1. Zwei Tage vor der Spaltung, verkleistern-Platten mit einer 0,1% igen Gelatinelösung. Für eine 6-Well-Platte, fügen 2ml in jede Vertiefung und inkubieren Platte in einem 37 ° C, 5% CO ₂ Gewebekultur-Inkubator über Nacht.
2. Platte MEFs auf verkleistert 6-well Platten am Tag, bevor Sie planen Aufspaltung der HES. (HINWEIS: MEFs können bis zu 3 Tage vorher bei Bedarf beschichtet werden nach ~ 3 Tage, MEFs flacher und spread-out und kann nicht aufrechterhalten hESCs sowie frischer MEFs werden kann..) Nehmen Sie ein Fläschchen mit g-bestrahlt oder Mitomycin C behandelt CF1 MEFs, mit 5-6 x 10 ⁶ Zellen, aus flüssigem Stickstoff und Auftauen für 2 min in einem 37 ° C Wasserbad. Wash Zellen einmal mit warmem MEF Nährmedien in einem 50ml Falcon-Röhrchen und resuspendieren in das endgültige Volumen des warmen MEF Culture Media. Bei 5-6 x 10 ⁶ Zellen, das ist genug, um Platte zwei oder drei 6-well Platten.

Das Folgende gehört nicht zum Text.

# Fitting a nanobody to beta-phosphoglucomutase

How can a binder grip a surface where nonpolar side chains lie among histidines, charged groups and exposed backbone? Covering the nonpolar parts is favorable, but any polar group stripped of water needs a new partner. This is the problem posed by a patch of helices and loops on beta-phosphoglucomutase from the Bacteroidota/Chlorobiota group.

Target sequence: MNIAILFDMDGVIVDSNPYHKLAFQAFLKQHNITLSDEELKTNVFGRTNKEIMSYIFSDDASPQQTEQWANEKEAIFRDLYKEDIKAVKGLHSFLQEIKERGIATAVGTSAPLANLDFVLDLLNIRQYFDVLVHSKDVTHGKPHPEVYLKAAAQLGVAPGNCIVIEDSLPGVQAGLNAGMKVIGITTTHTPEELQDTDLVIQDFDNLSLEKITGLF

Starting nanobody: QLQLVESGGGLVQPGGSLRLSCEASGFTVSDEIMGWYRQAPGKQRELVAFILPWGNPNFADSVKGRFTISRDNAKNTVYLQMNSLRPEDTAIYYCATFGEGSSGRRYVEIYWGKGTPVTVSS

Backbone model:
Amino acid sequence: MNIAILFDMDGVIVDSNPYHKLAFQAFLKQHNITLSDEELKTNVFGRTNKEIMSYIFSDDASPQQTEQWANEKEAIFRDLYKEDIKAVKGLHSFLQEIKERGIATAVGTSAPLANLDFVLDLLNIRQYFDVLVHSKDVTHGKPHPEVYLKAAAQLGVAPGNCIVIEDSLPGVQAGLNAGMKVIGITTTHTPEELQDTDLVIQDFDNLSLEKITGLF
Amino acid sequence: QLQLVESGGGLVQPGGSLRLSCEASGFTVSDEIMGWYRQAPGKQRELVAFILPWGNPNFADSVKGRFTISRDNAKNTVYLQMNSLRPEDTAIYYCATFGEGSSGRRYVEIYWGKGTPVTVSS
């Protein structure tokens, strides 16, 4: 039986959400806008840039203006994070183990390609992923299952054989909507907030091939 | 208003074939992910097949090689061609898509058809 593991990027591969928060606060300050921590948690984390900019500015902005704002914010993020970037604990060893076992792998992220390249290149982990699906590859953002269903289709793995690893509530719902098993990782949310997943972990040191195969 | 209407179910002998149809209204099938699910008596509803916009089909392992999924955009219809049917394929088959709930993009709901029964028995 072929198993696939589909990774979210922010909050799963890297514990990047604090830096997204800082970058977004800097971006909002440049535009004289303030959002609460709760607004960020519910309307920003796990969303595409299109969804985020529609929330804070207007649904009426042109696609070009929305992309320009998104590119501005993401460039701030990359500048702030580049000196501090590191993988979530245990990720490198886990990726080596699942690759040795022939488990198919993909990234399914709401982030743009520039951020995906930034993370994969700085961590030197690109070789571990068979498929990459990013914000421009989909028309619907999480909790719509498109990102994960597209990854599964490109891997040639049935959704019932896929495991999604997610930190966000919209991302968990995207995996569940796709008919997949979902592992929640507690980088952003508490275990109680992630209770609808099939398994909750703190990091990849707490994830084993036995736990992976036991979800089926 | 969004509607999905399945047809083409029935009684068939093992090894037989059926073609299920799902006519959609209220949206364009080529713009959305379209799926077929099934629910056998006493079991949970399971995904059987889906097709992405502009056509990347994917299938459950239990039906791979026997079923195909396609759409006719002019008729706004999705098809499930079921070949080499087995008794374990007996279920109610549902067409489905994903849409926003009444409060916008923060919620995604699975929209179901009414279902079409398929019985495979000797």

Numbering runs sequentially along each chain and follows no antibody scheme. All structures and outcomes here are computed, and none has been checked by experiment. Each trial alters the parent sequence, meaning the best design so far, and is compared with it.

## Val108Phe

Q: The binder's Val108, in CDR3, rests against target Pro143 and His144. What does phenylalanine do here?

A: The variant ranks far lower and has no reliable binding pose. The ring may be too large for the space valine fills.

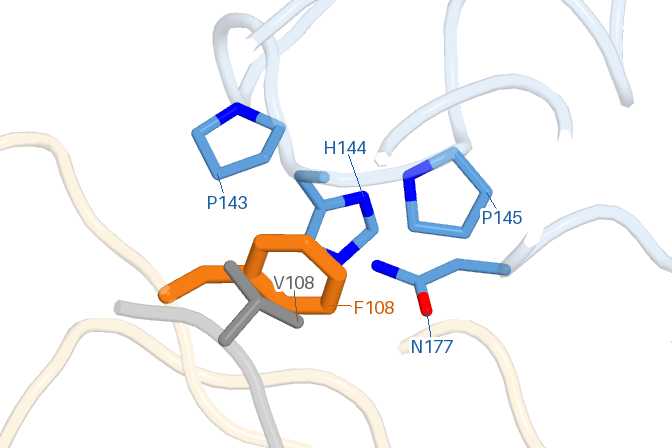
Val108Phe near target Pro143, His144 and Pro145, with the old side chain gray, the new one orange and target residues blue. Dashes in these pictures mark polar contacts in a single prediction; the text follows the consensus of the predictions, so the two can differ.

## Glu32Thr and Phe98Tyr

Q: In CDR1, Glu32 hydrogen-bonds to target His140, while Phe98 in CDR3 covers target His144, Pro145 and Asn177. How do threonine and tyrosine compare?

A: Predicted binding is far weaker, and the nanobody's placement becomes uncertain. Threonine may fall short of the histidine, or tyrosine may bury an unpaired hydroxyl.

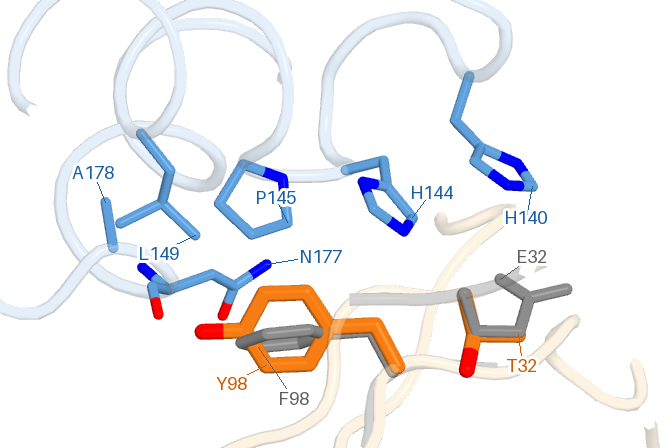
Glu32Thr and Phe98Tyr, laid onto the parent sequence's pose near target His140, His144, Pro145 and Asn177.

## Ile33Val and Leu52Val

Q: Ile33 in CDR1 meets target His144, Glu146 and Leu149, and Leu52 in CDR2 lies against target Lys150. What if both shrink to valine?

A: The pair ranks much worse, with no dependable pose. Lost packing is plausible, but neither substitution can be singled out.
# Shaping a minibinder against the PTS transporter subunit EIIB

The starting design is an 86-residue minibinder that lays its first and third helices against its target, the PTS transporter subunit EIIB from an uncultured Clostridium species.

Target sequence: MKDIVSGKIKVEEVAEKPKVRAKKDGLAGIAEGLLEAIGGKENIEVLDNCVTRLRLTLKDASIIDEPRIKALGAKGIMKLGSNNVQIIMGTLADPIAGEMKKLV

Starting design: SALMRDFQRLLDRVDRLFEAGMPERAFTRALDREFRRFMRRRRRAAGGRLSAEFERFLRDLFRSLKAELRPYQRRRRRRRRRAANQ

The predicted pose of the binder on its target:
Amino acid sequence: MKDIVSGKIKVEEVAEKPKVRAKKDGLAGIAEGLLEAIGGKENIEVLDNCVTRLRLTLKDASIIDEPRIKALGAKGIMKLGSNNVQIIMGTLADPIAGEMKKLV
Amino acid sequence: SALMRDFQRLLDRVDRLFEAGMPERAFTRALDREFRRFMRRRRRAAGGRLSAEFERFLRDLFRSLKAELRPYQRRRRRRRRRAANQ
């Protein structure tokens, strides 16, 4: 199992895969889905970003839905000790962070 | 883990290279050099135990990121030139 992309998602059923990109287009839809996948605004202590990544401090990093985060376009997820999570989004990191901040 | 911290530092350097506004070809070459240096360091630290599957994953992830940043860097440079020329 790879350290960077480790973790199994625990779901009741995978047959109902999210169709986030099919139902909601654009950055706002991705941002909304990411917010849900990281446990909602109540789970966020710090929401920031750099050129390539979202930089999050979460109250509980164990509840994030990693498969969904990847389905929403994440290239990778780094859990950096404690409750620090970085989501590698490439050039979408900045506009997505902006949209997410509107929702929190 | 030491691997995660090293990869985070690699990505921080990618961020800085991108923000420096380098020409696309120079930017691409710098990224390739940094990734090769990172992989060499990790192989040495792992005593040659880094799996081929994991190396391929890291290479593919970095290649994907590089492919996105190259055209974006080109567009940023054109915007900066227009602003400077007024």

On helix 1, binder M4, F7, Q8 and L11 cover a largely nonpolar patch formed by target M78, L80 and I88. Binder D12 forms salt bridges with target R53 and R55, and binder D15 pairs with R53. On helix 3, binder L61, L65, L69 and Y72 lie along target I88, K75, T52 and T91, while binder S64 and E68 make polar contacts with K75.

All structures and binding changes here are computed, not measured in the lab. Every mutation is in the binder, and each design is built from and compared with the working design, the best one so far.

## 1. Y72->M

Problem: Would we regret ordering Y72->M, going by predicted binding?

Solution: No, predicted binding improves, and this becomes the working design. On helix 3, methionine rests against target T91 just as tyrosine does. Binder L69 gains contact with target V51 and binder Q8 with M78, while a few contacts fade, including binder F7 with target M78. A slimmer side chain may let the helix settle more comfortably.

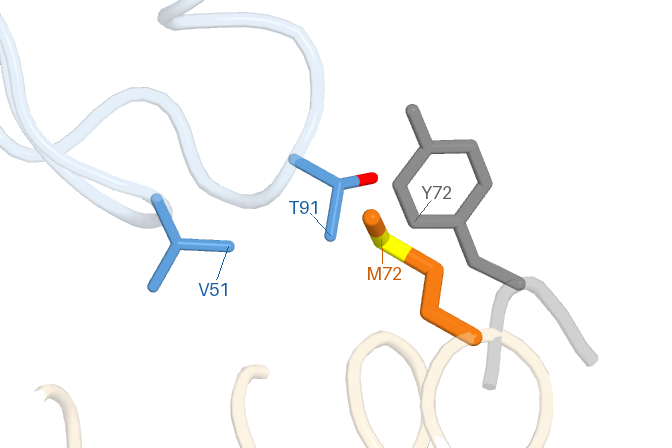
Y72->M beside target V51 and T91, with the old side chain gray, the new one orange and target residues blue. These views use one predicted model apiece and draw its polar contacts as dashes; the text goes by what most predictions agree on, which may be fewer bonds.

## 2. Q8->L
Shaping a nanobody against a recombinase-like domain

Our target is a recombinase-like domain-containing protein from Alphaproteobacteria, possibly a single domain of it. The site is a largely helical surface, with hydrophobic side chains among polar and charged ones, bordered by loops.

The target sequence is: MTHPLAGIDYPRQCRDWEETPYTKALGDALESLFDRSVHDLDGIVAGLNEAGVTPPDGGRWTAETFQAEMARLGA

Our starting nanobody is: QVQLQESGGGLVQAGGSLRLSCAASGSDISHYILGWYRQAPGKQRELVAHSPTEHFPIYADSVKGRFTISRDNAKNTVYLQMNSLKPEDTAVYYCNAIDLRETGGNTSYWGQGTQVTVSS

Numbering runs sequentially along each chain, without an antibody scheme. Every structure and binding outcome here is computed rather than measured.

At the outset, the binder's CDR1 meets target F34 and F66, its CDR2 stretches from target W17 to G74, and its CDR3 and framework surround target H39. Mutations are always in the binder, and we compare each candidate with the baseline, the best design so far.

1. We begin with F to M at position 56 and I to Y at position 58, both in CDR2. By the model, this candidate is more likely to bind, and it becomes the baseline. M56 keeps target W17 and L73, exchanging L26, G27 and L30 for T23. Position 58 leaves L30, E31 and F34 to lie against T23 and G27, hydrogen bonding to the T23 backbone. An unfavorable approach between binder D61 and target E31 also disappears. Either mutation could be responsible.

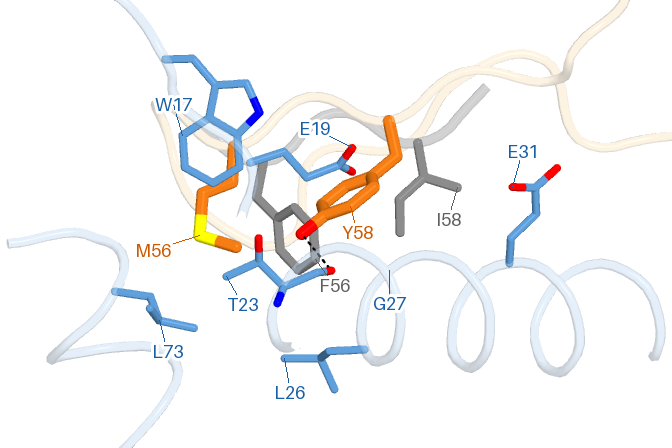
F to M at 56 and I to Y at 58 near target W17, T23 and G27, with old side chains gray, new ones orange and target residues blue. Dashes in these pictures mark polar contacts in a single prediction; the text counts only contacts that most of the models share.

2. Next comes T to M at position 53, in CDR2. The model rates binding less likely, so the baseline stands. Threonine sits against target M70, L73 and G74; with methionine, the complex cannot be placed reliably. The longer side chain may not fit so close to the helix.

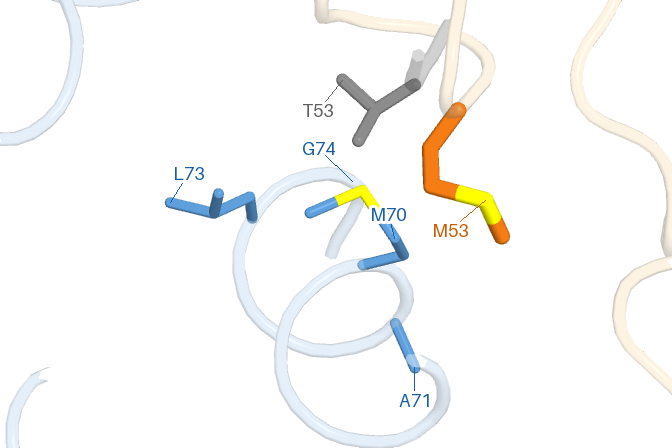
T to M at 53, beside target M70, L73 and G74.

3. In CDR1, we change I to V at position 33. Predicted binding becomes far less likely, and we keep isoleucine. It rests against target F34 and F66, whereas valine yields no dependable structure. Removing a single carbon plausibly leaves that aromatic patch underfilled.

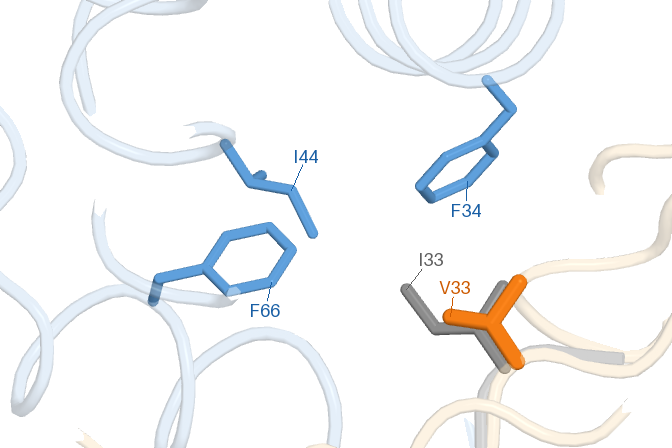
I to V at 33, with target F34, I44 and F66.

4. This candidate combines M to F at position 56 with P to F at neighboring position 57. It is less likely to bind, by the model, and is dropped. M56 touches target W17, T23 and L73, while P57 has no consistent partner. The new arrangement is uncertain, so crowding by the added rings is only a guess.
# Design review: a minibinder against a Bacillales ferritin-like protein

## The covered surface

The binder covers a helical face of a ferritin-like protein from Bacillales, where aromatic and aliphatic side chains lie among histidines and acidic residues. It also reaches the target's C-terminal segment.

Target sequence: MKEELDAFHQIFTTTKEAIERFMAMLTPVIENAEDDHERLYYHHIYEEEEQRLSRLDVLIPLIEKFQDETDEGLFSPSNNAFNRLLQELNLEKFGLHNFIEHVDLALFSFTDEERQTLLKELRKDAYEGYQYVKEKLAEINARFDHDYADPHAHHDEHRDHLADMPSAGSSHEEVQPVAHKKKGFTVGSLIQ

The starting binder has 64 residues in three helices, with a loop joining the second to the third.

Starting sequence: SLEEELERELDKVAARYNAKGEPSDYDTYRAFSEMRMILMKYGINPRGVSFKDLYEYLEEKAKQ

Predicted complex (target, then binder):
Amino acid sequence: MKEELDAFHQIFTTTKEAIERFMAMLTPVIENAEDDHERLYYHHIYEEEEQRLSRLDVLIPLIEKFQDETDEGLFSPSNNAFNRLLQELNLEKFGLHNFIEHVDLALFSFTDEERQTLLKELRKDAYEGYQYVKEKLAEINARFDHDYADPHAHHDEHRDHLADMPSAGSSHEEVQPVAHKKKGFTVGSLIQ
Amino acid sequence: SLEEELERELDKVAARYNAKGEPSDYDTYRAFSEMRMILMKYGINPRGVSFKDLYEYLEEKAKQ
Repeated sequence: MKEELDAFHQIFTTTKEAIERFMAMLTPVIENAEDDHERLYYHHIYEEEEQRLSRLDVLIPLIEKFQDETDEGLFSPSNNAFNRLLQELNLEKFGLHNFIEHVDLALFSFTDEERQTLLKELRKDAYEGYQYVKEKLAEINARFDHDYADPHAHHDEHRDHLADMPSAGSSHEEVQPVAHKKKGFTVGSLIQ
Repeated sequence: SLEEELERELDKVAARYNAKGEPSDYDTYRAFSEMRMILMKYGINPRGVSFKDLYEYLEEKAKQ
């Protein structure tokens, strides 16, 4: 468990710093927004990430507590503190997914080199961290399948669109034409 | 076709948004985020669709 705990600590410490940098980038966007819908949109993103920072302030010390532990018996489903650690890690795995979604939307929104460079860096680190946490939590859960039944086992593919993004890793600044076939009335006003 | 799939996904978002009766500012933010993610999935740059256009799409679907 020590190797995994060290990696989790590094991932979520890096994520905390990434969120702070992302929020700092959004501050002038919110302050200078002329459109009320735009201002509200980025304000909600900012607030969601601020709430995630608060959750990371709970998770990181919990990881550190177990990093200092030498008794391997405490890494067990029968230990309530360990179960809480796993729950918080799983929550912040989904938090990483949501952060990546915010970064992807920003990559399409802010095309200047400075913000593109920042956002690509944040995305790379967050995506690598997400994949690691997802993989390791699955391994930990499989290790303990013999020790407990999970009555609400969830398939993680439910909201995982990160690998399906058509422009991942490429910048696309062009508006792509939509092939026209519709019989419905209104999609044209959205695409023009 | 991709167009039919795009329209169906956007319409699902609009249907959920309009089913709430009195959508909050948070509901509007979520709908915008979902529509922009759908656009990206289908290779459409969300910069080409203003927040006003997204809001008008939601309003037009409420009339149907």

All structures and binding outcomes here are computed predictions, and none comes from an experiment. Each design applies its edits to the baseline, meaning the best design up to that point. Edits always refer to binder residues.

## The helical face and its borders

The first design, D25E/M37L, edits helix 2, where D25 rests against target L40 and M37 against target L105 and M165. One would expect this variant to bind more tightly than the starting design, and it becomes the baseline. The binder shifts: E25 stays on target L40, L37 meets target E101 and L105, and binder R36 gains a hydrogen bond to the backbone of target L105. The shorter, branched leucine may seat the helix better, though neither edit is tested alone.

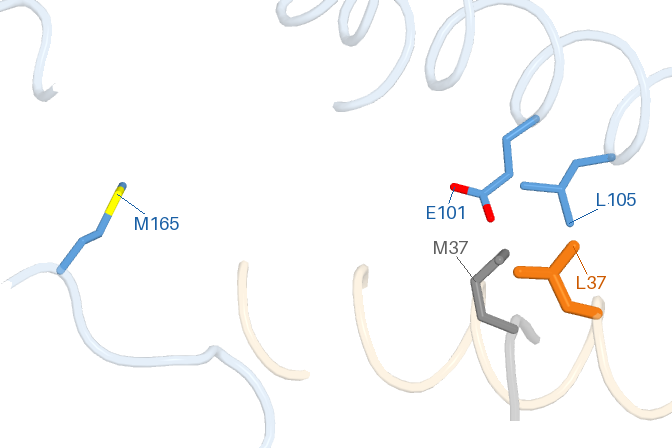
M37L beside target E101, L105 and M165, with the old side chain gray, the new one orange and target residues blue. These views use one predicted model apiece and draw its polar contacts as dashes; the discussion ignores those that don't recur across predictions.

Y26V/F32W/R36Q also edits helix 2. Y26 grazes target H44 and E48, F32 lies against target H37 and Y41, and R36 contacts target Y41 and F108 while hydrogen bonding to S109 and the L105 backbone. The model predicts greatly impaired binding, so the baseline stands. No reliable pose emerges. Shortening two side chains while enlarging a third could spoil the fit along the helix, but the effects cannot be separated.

3. Während die MEFs gewaschen werden, nehmen Sie die verkleistert Platten, entfernen Sie alle Lösungen aus den Vertiefungen und 2,5 ml des MEF Kultur Medien pro Vertiefung.
4. 0,5 ml Suspension pro MEF gut zu erreichen 3ml als letzte Band in jedes Well. Stellen Sie sicher, MEFs gleichmäßig verteilt sind und legen Platten wieder in den Inkubator über Nacht zu begleichen.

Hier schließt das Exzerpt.